但是这个消息对于东胡的其他部族就有些刺耳了,尤其与乌桓有些不对付的鲜卑。
之前大家一起被匈奴打压,双方虽然以前是同一个祖宗,但是后来毕竟也分家了,可现在乌桓抢先抱上汉人的大腿,他们落后了一程,这一步慢,步步慢啊。
现在鲜卑虽说也归顺了,他们自认不比乌桓差,别说没有得到汉天子的召见,连个嘉奖旨意都没有,待遇压根不能与乌桓比。
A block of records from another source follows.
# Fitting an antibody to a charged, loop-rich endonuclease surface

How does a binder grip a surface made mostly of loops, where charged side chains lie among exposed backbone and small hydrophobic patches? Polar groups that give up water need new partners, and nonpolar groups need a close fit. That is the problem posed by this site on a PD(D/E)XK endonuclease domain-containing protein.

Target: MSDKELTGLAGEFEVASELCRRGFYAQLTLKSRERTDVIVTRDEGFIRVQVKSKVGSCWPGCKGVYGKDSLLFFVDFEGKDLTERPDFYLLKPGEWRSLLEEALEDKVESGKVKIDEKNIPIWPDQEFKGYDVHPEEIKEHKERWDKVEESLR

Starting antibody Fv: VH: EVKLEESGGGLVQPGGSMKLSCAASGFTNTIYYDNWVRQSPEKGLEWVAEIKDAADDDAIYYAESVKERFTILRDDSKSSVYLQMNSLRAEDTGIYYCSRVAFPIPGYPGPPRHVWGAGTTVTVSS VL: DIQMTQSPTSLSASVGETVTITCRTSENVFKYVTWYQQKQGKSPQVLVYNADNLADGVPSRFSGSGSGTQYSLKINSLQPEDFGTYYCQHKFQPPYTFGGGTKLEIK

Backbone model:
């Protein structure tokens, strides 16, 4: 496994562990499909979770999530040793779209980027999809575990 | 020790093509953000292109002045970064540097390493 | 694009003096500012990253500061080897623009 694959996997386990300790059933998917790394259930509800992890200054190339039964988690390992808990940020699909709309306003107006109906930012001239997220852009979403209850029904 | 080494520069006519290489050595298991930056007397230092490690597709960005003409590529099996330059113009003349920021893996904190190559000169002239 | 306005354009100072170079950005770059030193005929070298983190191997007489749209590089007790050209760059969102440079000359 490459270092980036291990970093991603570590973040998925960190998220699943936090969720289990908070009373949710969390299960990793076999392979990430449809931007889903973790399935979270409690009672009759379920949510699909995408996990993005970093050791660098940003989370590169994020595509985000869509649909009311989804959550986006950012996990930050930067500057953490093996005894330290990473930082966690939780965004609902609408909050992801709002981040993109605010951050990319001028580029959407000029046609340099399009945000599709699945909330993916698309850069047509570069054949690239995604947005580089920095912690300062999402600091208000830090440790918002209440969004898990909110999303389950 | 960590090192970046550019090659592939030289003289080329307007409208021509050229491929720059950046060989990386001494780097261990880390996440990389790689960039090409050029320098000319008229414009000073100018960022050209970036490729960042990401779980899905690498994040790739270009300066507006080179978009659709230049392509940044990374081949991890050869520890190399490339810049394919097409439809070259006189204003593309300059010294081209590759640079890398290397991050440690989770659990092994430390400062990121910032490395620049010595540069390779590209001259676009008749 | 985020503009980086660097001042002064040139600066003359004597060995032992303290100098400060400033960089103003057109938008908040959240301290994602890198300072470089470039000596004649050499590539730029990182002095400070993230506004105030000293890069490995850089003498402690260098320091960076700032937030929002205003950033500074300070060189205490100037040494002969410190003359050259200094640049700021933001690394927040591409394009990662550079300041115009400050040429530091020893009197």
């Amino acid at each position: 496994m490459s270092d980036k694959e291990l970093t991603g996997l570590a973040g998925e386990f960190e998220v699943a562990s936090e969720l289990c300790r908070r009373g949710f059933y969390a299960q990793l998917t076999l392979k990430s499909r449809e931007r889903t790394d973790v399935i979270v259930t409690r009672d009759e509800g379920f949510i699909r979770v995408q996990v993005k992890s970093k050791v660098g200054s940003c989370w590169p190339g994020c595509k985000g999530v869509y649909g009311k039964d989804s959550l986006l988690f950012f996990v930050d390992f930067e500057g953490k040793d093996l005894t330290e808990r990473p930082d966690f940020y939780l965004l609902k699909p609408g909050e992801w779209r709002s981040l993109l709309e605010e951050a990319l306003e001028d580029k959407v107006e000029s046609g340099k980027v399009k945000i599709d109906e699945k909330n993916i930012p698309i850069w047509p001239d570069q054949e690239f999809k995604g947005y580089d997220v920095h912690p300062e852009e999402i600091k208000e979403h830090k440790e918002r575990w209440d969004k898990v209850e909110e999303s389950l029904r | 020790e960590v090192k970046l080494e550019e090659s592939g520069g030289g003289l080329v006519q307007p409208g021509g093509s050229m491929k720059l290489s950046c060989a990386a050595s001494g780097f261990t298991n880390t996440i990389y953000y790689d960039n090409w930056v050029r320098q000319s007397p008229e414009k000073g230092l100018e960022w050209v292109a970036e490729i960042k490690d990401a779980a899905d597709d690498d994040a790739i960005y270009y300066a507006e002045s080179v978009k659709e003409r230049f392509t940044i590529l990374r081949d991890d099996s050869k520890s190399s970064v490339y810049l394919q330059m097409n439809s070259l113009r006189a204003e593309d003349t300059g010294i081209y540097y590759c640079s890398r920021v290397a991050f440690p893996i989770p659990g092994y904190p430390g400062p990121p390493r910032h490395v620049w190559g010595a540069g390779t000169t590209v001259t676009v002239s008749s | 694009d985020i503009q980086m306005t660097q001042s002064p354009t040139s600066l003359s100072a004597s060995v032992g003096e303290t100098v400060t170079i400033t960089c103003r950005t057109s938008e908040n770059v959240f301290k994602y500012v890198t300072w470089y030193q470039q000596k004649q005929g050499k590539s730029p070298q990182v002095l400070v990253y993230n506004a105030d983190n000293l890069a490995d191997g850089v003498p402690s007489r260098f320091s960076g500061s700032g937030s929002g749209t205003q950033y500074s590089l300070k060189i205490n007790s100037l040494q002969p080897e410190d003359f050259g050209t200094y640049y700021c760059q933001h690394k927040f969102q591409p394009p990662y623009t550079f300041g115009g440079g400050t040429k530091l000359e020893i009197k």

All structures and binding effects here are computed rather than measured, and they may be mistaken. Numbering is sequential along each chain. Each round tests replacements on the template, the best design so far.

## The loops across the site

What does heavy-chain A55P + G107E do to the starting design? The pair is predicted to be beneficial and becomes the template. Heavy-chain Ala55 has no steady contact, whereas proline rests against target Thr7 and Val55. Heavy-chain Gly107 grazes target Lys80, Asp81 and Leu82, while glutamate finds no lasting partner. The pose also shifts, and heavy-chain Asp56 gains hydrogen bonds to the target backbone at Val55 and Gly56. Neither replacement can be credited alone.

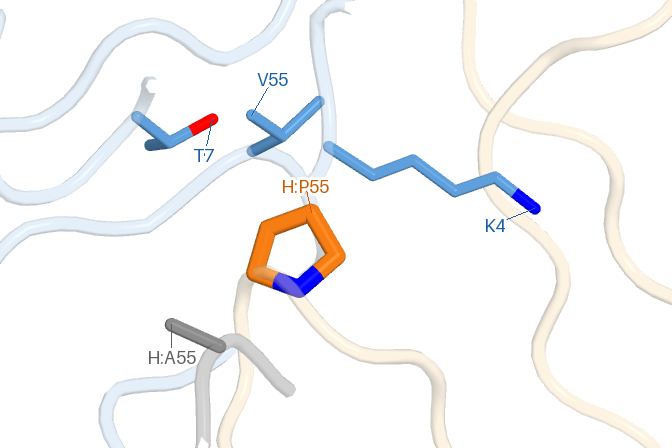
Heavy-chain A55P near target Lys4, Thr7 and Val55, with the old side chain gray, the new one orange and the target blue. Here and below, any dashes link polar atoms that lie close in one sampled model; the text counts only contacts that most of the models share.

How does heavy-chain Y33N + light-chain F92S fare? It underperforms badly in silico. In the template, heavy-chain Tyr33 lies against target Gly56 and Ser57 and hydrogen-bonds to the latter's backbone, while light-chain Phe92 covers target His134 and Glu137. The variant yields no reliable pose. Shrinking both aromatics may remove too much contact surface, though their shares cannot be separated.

加上乌桓人又在鲜卑人面前嘚瑟,诉说长安的繁华,还有汉天子的重视、连匈奴煞星霍去病都对他们以礼相待。
鲜卑人越听心里越酸,越想眼睛越红,鲜卑贵族们聚在一起商量了一下。
乌桓人不是宣扬汉天子看重他们,若是圆满完成了匈奴京观之事,就开放乌桓边市吗
反正砍匈奴人头有钱拿,汉天子也没有禁止其他部落抢活,他们也要赚钱,他们鲜卑人的勇猛不亚于乌桓。
就这样,竖年,边塞稍微暖和时,乌桓人与鲜卑人开始在塞北抢活干,你争我夺,互相使绊子,让静谧了一冬的草原一下子热闹了起来。
不过这个热闹,是对于看热闹的边塞军民,对于草原部落,却是遭了大灾,本身游牧民族骨子里就带着掠夺、嗜血,虽说刘彻之前下旨,说只清理不归顺汉族的人,可是在某些乌桓人、鲜卑人眼里,脑袋砍下来,难道脑门上还刻着“归顺”或者“不归顺”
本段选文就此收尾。